企查查數據顯示,2020年3月以后,直播相關企業月注冊量屢創新高,5月直播相關企業注冊量達2877家,較2019年同期上升684%。
據國家統計局統計,今年第一季度全國規模以上文化及相關企業營業收入比上年同期下降13.9%,但包括網絡直播行業在內的文化新業態特征較為明顯的16個行業小類實現營業收入5236億元,增長了15.5%。
“直播行業對于保就業、促穩定、防控疫情具有積極意義。”中國傳媒大學文化產業管理學院法律系主任鄭寧說。

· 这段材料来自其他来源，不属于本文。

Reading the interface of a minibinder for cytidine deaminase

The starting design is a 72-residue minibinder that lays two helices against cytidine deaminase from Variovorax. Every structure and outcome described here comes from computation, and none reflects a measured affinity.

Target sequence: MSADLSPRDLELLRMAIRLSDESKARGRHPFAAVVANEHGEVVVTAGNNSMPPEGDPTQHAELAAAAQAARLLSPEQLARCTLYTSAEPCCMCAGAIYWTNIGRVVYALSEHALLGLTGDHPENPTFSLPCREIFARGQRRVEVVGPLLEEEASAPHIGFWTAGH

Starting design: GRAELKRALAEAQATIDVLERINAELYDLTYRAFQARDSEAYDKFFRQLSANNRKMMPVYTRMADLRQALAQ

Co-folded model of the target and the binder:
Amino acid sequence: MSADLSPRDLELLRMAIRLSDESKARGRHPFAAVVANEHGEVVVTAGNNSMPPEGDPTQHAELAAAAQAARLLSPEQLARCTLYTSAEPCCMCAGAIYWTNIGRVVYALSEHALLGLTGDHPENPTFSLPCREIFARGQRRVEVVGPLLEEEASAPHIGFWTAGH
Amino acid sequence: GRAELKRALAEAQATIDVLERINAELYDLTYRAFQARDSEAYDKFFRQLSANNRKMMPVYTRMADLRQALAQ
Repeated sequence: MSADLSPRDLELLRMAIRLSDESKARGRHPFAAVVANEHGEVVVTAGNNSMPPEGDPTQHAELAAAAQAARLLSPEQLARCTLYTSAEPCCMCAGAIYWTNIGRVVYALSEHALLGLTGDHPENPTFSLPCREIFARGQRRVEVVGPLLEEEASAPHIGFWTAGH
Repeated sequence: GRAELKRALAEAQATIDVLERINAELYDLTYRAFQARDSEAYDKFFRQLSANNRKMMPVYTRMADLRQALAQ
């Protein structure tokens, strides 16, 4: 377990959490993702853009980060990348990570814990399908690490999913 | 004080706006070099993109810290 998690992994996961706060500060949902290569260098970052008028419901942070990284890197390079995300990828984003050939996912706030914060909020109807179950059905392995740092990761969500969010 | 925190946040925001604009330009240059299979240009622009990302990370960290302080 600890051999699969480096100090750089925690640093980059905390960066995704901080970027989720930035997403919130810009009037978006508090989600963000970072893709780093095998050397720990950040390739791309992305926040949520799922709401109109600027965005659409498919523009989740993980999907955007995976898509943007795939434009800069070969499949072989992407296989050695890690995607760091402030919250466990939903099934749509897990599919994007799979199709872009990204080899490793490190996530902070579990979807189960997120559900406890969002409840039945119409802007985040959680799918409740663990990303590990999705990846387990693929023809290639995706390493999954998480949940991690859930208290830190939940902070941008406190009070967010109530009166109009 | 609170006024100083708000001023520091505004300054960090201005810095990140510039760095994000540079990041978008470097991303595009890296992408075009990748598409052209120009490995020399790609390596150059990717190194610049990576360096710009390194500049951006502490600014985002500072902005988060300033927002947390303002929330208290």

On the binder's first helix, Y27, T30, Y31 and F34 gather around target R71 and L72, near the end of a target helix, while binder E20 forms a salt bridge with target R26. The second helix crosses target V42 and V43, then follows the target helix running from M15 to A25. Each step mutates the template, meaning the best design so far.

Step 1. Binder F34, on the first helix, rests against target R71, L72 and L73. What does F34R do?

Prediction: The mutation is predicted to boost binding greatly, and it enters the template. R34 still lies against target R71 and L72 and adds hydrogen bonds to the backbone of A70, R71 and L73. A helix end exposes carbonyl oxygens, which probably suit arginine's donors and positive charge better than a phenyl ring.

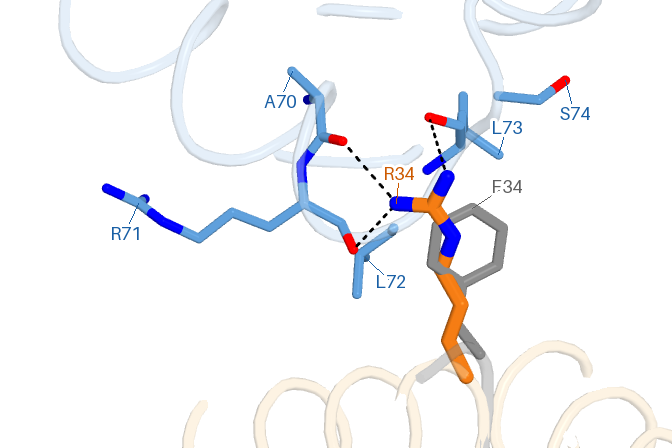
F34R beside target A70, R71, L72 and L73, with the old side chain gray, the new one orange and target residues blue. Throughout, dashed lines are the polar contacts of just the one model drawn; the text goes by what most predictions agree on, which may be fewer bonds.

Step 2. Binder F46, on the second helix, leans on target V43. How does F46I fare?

直播行業的發展也使得一些地方政府的發展思路產生變化。
四川省商務廳在今年印發的《品質川貨直播電商網絡流量新高地行動計劃(2020-2022年)》中提出,到2022年年底,將四川打造為全國知名區域直播電商網絡流量中心,實現年直播銷售額100億元。
在王四新看來,我國直播平臺的監管體系一直在不斷完善,不管是制度供給側,還是實踐層面,都在不斷進步。具體表現在四個方面:
首先,從規范體系來講,以國家互聯網信息辦公室為代表的監管機構,不斷針對監管過程中存在的新問題新情況出臺有針對性的規范性文件,部門規章制度不斷完善,相關的制度設置為解決直播監管從無法可依到有法可依,從有法可依到有更多的法可依,創造了很好的條件;
其次,在執法活動方面,各部門不斷開展專項執法活動,不斷解決實踐中存在的突出問題,為積累執法經驗、完善執法的規則體系提供了經驗支撐;
第三,全社會的共同參與,尤其是直播平臺不斷完善自身管理體系,不斷強化平臺管理責任,為參與直播的用戶提供了很好的服務,同時也在構建良好的生態環境;
最后,直播行業的快速發展,尤其是直播帶貨的快速發展,說明社會在這個領域里面的規則體系建設、監管實踐工作以及互聯網用戶平臺的努力,都得到了很好的呈現。
在官方政策、資金注入、流量扶持等因素助力下,直播行業模式正從單一型向復合型快速迭代升級。也正因為如此,呼吁直播行業傳播正能量的呼聲也愈加強勁。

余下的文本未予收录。